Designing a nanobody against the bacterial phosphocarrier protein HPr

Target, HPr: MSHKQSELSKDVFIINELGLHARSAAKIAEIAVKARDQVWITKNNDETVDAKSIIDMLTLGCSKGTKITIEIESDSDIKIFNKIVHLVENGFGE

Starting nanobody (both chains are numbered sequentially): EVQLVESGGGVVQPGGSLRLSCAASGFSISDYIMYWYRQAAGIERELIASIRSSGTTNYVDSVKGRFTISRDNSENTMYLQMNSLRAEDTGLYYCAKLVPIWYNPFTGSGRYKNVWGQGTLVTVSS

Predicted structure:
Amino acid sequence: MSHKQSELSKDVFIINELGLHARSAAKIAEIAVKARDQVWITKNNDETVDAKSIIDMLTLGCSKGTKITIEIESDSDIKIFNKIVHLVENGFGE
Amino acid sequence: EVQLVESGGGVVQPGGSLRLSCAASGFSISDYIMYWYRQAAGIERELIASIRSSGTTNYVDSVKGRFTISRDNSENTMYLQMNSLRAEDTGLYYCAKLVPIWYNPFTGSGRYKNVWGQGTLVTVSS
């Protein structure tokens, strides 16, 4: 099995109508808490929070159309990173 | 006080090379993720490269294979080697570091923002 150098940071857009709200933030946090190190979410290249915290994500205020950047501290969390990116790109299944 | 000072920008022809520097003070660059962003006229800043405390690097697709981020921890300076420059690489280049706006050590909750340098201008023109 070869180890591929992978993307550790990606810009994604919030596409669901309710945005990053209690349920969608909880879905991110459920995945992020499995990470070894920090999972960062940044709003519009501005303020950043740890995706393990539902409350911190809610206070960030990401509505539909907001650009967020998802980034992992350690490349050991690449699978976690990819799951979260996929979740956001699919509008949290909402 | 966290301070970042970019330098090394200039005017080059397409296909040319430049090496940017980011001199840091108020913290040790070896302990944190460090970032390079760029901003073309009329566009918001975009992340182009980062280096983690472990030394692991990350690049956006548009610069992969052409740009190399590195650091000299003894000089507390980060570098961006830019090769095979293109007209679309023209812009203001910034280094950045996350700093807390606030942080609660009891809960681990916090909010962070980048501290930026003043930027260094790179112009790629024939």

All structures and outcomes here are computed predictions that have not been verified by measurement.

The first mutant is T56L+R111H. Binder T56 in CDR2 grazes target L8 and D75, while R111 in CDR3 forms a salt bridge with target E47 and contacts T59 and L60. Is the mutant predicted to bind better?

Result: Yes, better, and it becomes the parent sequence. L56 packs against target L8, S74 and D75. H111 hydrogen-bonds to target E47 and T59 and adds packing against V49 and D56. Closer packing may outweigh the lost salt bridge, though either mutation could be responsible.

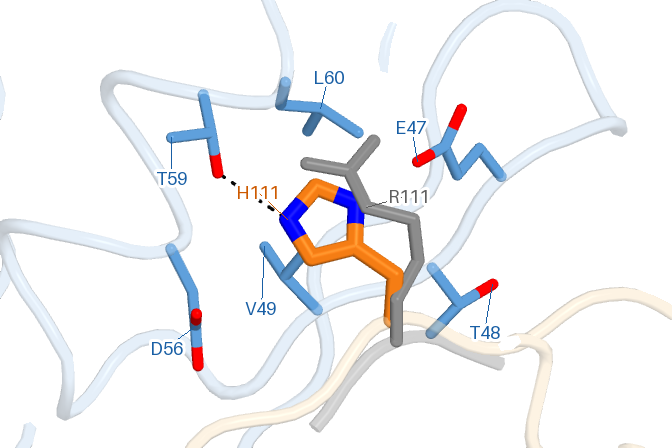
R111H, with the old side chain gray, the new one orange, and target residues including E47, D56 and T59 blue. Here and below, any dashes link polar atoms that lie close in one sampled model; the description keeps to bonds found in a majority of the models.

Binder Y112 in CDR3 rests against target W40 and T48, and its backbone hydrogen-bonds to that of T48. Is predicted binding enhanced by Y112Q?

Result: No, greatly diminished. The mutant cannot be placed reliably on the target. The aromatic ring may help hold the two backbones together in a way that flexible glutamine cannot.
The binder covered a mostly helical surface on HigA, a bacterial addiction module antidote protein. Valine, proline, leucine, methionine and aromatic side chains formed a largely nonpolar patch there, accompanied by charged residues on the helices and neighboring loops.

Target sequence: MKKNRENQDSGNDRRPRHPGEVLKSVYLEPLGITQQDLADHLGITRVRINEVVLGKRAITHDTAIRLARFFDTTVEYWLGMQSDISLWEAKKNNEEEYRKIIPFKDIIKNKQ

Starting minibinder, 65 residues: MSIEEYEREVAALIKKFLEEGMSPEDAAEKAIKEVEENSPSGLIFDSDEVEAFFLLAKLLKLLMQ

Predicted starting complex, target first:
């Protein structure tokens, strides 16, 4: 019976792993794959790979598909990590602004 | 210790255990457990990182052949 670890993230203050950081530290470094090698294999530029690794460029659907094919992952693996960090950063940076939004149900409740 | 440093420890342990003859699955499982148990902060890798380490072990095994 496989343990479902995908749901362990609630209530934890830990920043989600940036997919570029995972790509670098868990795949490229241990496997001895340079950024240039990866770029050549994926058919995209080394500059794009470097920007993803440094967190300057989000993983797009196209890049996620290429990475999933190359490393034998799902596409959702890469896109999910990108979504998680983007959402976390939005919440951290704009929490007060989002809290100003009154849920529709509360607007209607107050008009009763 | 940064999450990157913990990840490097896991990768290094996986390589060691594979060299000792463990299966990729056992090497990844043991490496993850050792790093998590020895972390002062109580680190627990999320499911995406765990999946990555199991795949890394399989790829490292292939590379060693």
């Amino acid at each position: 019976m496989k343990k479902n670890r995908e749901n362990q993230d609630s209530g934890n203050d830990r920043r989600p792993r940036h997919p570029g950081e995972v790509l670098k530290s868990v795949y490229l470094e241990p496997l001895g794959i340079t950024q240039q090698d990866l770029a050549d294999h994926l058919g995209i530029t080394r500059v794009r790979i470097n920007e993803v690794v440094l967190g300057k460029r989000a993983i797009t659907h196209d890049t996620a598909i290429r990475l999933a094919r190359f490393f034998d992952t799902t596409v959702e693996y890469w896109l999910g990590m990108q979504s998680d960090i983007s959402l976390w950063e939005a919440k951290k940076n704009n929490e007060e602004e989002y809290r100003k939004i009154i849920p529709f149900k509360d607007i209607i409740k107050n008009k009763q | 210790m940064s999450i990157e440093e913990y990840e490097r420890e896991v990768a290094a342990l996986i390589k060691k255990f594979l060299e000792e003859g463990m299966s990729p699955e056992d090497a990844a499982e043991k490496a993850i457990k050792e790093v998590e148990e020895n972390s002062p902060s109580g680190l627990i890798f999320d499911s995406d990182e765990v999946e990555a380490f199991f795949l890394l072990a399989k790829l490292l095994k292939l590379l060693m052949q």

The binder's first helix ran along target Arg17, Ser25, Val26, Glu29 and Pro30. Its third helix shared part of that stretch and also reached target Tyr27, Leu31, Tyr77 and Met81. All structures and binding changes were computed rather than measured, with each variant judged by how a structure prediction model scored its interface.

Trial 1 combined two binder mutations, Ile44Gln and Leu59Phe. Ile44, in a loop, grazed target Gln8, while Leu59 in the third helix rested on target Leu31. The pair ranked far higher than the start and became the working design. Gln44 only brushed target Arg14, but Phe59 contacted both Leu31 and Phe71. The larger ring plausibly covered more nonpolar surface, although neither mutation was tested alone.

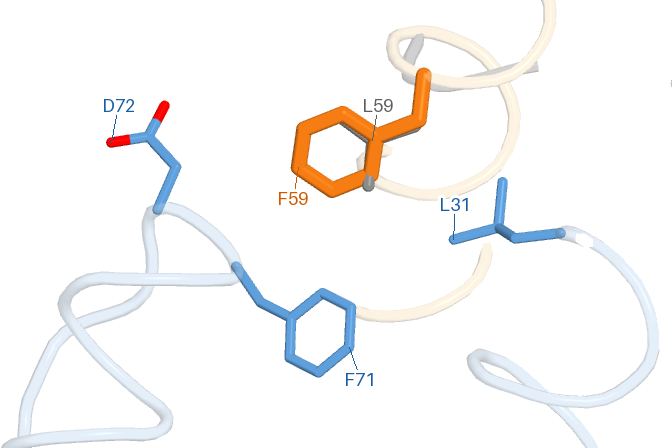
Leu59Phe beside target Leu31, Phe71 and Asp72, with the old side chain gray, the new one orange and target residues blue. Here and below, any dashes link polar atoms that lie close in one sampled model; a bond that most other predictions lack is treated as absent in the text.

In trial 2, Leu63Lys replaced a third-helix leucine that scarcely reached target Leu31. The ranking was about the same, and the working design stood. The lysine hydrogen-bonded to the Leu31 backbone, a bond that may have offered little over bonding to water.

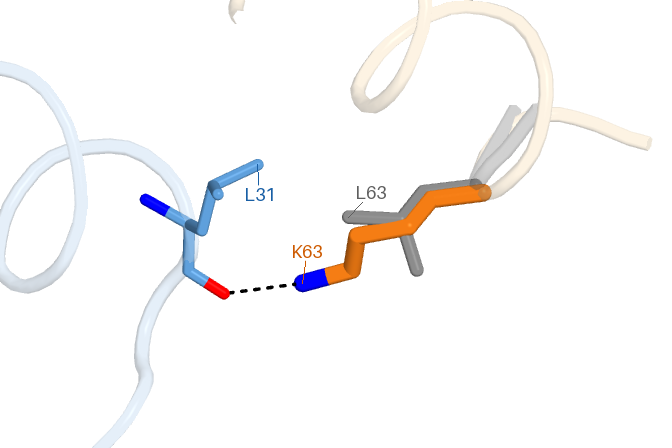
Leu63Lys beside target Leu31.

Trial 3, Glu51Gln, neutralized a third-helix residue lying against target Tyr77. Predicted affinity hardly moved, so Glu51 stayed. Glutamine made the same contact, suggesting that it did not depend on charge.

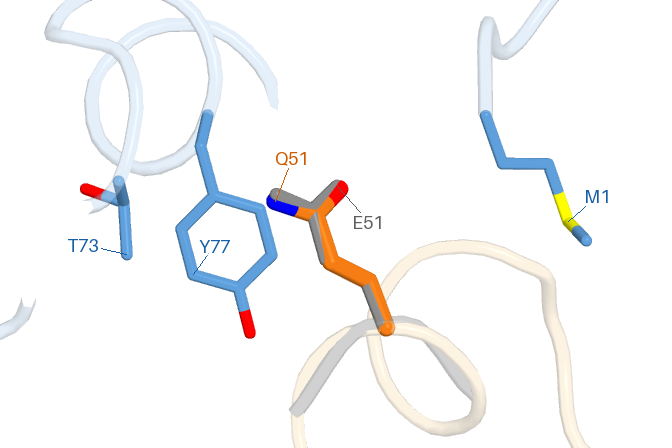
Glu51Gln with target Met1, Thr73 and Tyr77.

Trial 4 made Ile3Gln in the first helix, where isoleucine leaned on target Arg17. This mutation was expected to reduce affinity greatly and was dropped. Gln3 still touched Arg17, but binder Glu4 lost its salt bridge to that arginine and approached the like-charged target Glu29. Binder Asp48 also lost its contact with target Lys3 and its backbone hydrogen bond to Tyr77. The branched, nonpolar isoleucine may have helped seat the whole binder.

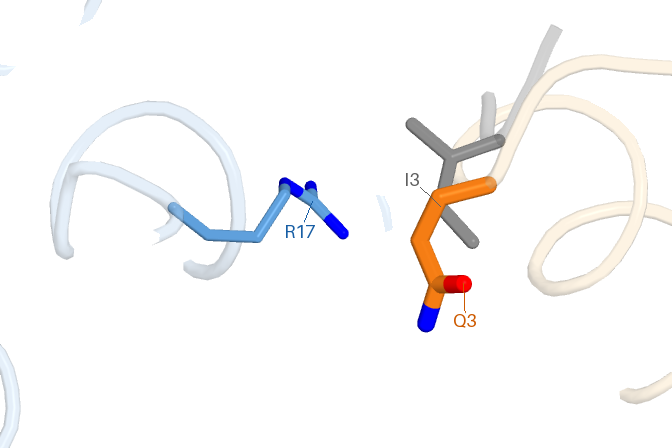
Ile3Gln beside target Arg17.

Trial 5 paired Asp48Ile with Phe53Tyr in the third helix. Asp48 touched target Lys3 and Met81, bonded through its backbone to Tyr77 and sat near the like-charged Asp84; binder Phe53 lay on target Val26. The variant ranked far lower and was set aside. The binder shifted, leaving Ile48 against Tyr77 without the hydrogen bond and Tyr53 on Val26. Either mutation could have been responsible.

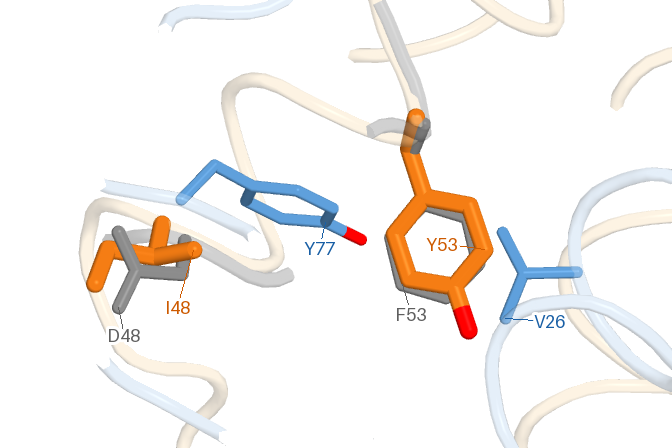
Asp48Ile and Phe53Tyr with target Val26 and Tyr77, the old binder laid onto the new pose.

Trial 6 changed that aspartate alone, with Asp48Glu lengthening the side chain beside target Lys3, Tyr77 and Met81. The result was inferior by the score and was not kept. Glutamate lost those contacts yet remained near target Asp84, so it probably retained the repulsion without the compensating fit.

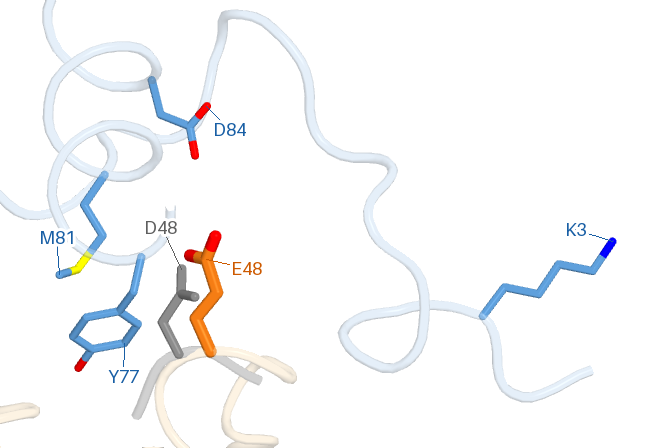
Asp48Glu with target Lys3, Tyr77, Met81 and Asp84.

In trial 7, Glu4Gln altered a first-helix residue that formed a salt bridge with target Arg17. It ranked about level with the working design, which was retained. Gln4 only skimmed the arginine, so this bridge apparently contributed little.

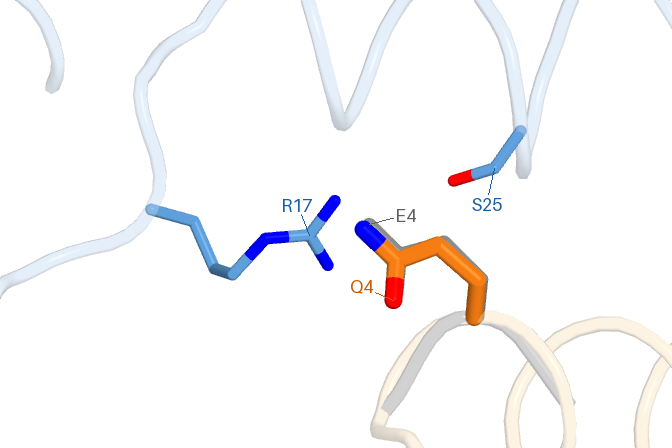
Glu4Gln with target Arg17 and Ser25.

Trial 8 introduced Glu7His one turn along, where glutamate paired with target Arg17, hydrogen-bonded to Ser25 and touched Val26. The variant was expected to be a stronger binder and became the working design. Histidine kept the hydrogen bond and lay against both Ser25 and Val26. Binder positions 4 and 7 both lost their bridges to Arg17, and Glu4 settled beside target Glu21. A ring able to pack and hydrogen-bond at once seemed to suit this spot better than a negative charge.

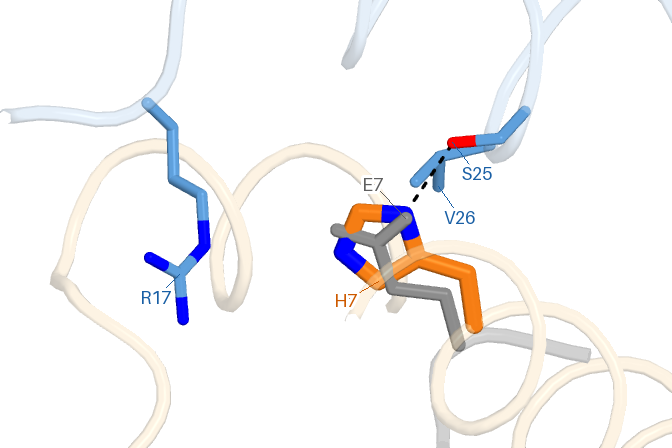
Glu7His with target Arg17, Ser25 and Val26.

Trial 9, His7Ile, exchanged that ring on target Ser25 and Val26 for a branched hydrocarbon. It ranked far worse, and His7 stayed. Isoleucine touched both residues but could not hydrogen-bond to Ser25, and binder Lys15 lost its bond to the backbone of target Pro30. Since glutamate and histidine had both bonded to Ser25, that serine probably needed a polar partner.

• [Exercise objective] Would you filter the records and copy each line that contains the word "atoms"?

• [Answer for this exercise]
R111H, with the old side chain gray, the new one orange, and target residues including E47, D56 and T59 blue. Here and below, any dashes link polar atoms that lie close in one sampled model; the description keeps to bonds found in a majority of the models.
Leu59Phe beside target Leu31, Phe71 and Asp72, with the old side chain gray, the new one orange and target residues blue. Here and below, any dashes link polar atoms that lie close in one sampled model; a bond that most other predictions lack is treated as absent in the text.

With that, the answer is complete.